Expression, even "canned" expression, has its role in our adventures. For diverse reasons, I have hardly encouraged my own capacities for acting in this domain, up until now. Nevertheless, I don't underestimate expression's place, even in the everyday life of today.
I would also love to send you the report on a very remarkable derive, which took place with [Asger] Jorn on 29, 30 and 31 May  in Brussels and Amsterdam, and on the encounters the situationists had in these two towns -- it was an incredibly urgent derive and included a curious, irrational and external leit-motiv involving the re-appearance of signs relative to the end of Van Gogh.
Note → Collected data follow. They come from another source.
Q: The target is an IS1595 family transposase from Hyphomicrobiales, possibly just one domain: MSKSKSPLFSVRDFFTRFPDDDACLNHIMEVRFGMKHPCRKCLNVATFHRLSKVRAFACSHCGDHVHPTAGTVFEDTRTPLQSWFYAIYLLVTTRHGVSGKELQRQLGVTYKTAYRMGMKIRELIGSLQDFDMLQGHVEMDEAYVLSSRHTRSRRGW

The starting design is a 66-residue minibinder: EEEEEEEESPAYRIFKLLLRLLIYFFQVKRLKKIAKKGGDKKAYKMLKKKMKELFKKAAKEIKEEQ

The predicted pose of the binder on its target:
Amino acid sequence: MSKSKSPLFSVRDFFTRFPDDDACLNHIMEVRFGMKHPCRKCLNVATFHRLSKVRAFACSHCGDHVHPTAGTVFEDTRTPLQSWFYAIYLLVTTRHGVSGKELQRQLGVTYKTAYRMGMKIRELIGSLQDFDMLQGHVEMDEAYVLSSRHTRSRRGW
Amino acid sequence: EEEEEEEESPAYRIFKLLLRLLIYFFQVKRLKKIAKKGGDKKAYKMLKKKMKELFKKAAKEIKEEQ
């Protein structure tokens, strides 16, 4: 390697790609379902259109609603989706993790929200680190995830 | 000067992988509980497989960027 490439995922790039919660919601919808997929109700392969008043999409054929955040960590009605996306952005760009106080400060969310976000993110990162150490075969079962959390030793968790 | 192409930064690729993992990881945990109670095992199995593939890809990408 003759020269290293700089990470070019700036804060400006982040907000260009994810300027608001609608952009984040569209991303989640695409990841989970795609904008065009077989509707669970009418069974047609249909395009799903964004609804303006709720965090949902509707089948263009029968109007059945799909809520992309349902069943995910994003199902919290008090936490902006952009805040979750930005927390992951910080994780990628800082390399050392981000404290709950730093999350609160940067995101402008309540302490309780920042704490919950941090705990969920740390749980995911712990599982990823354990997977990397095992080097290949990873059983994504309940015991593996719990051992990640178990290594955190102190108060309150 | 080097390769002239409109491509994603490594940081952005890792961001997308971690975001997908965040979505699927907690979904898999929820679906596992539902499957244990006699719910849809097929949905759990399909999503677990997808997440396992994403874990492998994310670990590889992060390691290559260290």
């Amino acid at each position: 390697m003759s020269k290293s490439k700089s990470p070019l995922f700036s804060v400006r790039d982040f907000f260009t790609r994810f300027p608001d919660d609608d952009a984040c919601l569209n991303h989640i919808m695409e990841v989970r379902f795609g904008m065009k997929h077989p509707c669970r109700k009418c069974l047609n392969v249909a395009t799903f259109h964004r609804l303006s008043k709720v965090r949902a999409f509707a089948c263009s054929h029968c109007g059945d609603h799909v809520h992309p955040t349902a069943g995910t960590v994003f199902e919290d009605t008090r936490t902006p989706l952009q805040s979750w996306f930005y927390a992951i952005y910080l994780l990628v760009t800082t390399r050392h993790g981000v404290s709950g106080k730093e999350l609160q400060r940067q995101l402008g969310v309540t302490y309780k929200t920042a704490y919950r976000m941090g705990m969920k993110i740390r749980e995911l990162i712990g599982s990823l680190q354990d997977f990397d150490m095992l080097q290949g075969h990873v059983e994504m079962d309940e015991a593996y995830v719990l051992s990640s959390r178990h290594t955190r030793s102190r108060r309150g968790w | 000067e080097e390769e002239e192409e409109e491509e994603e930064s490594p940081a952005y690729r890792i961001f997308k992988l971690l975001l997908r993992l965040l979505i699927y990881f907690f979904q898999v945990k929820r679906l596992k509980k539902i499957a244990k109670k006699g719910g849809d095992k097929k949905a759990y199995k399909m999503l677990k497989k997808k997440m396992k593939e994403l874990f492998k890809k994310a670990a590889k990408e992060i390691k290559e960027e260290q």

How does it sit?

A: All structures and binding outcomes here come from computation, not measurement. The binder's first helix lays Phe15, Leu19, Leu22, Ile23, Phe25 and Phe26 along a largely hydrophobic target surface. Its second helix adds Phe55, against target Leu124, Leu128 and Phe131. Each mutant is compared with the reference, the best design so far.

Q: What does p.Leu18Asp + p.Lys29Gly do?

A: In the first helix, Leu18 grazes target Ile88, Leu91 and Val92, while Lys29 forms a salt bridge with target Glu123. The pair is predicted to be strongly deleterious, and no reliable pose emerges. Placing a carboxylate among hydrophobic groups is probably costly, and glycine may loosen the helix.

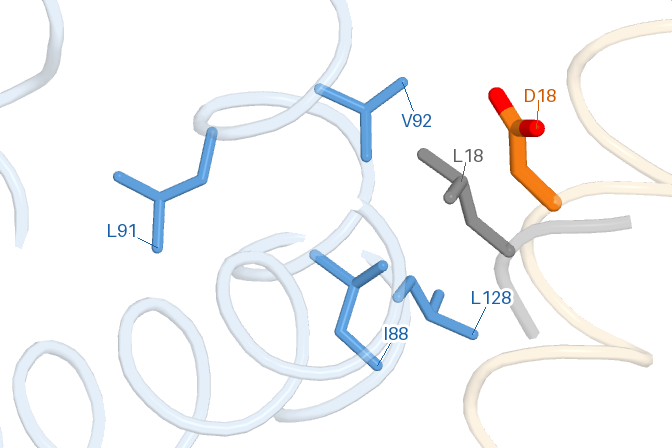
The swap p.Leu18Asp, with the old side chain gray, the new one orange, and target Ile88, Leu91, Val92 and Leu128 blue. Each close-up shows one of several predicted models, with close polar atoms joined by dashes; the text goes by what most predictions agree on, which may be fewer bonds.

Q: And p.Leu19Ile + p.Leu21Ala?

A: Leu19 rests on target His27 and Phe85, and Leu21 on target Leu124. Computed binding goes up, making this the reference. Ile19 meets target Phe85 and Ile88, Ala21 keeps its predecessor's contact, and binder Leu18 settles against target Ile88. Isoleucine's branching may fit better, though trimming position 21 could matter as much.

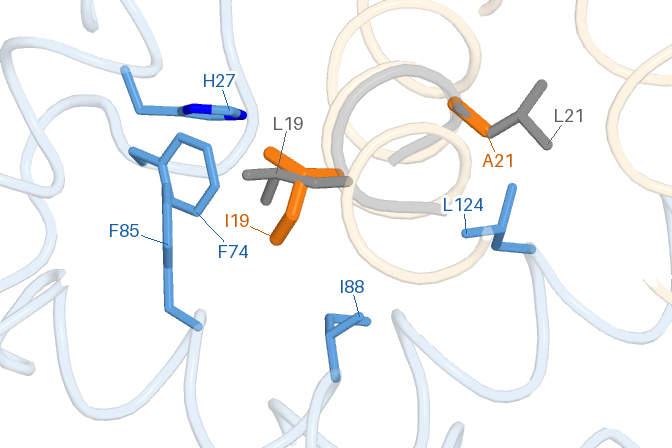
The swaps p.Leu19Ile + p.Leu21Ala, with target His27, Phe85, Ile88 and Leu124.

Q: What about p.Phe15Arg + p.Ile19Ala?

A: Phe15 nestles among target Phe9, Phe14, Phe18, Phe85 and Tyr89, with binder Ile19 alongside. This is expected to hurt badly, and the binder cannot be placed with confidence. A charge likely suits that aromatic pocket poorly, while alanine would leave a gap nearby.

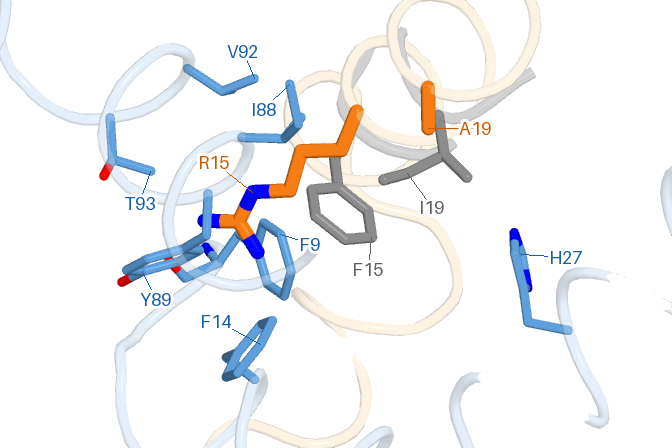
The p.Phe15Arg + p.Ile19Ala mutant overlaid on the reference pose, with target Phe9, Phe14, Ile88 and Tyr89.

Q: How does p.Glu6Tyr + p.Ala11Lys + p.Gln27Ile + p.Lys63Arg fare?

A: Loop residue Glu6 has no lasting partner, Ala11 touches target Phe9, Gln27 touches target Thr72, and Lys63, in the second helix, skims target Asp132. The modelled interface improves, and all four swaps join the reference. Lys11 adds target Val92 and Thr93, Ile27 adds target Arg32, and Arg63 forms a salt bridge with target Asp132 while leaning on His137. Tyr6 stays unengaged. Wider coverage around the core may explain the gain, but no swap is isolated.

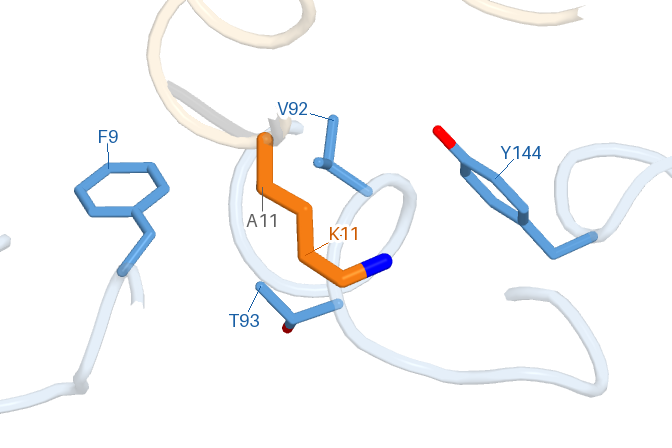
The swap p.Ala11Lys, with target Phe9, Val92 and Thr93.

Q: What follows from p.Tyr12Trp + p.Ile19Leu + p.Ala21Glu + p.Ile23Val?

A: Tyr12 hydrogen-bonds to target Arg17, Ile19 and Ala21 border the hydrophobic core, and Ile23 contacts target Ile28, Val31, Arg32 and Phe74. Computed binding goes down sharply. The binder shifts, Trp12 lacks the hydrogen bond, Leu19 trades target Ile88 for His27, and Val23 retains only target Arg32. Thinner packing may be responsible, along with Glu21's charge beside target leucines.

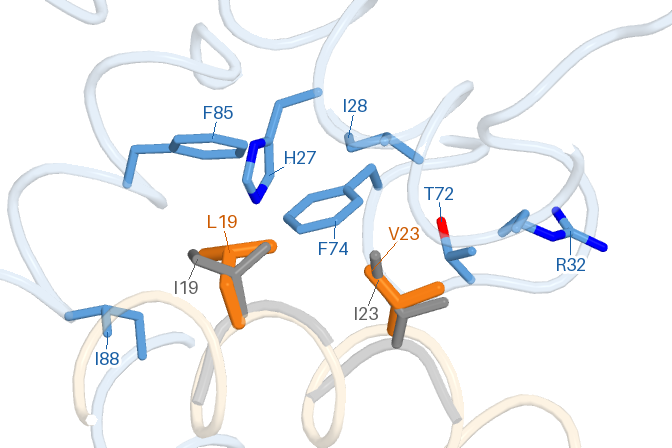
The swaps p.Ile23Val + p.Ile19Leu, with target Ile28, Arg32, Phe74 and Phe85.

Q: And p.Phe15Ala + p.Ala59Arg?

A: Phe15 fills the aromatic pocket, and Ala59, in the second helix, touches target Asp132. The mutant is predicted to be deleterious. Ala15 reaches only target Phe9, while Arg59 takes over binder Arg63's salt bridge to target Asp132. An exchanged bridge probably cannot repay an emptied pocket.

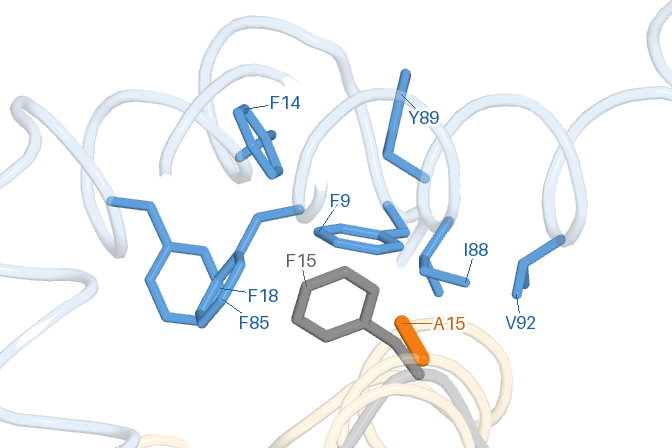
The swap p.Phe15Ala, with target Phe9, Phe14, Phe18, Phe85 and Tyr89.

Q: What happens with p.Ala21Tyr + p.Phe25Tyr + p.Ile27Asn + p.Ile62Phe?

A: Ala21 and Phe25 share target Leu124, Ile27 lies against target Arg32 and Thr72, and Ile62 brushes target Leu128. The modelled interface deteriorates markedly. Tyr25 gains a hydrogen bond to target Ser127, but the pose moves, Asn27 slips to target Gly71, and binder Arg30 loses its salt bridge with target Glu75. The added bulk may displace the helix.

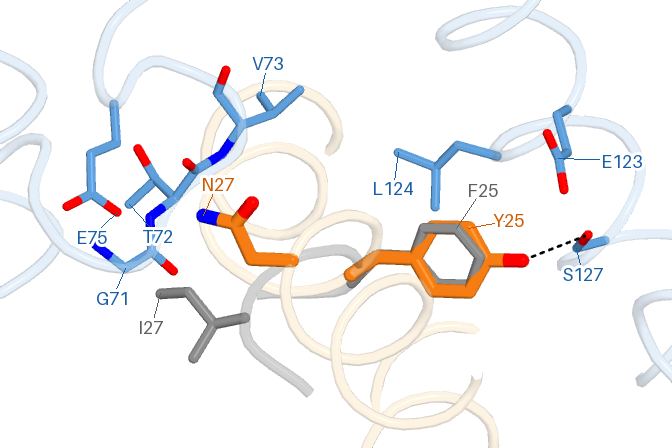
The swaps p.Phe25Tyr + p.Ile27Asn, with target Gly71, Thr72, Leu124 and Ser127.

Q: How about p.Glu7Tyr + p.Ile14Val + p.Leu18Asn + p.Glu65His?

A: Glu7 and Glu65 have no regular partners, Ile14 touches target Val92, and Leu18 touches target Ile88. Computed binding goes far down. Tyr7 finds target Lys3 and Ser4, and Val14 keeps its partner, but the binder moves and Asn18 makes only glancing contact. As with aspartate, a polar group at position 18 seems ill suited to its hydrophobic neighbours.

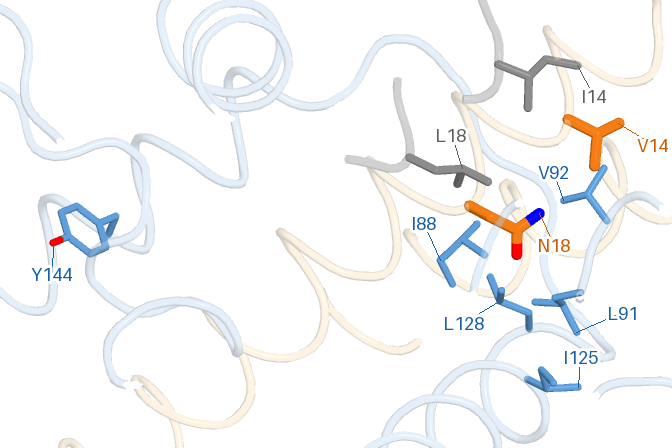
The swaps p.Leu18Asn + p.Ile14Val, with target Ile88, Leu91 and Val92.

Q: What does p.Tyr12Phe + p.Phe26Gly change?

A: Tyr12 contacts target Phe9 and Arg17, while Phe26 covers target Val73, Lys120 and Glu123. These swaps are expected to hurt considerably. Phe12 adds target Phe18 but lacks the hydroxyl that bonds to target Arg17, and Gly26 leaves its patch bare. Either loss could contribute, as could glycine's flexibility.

Moreover, and by far, this external leit-motiv wasn't the most experimental aspect of the derive in question. But this letter is a sufficiently long, completely illegible outline. We will speak together one day.Good health,
 The Golden Keg, 32 rue de la Montagne-Sainte-Genevieve.
 Charles Guglielmetti, called Charlal-du-Tonnal, a patron of The Golden Keg.
 I.S. #5, p. 27.
 In the margin: "Cf. also Lautremont and Joyce."
 A novel by Malcolm Lowry.
 Text by Straram published in the first issue of Notebook for a landscape to be invented.
 The Haut-de-Cagnes.
 Michele Mochot-Brehat, called Carole in Michele Bernstein's novel All the King's Horses.
 These sections appeared much later in the feature-length film In girum imus nocte et consum imur igni [sic: it was The Society of the Spectacle].
(Published in Guy Debord, Correspondance, Volume 2, 1960-1964. Footnotes by Alice Debord. Translated from the French by NOT BORED! May 2005.)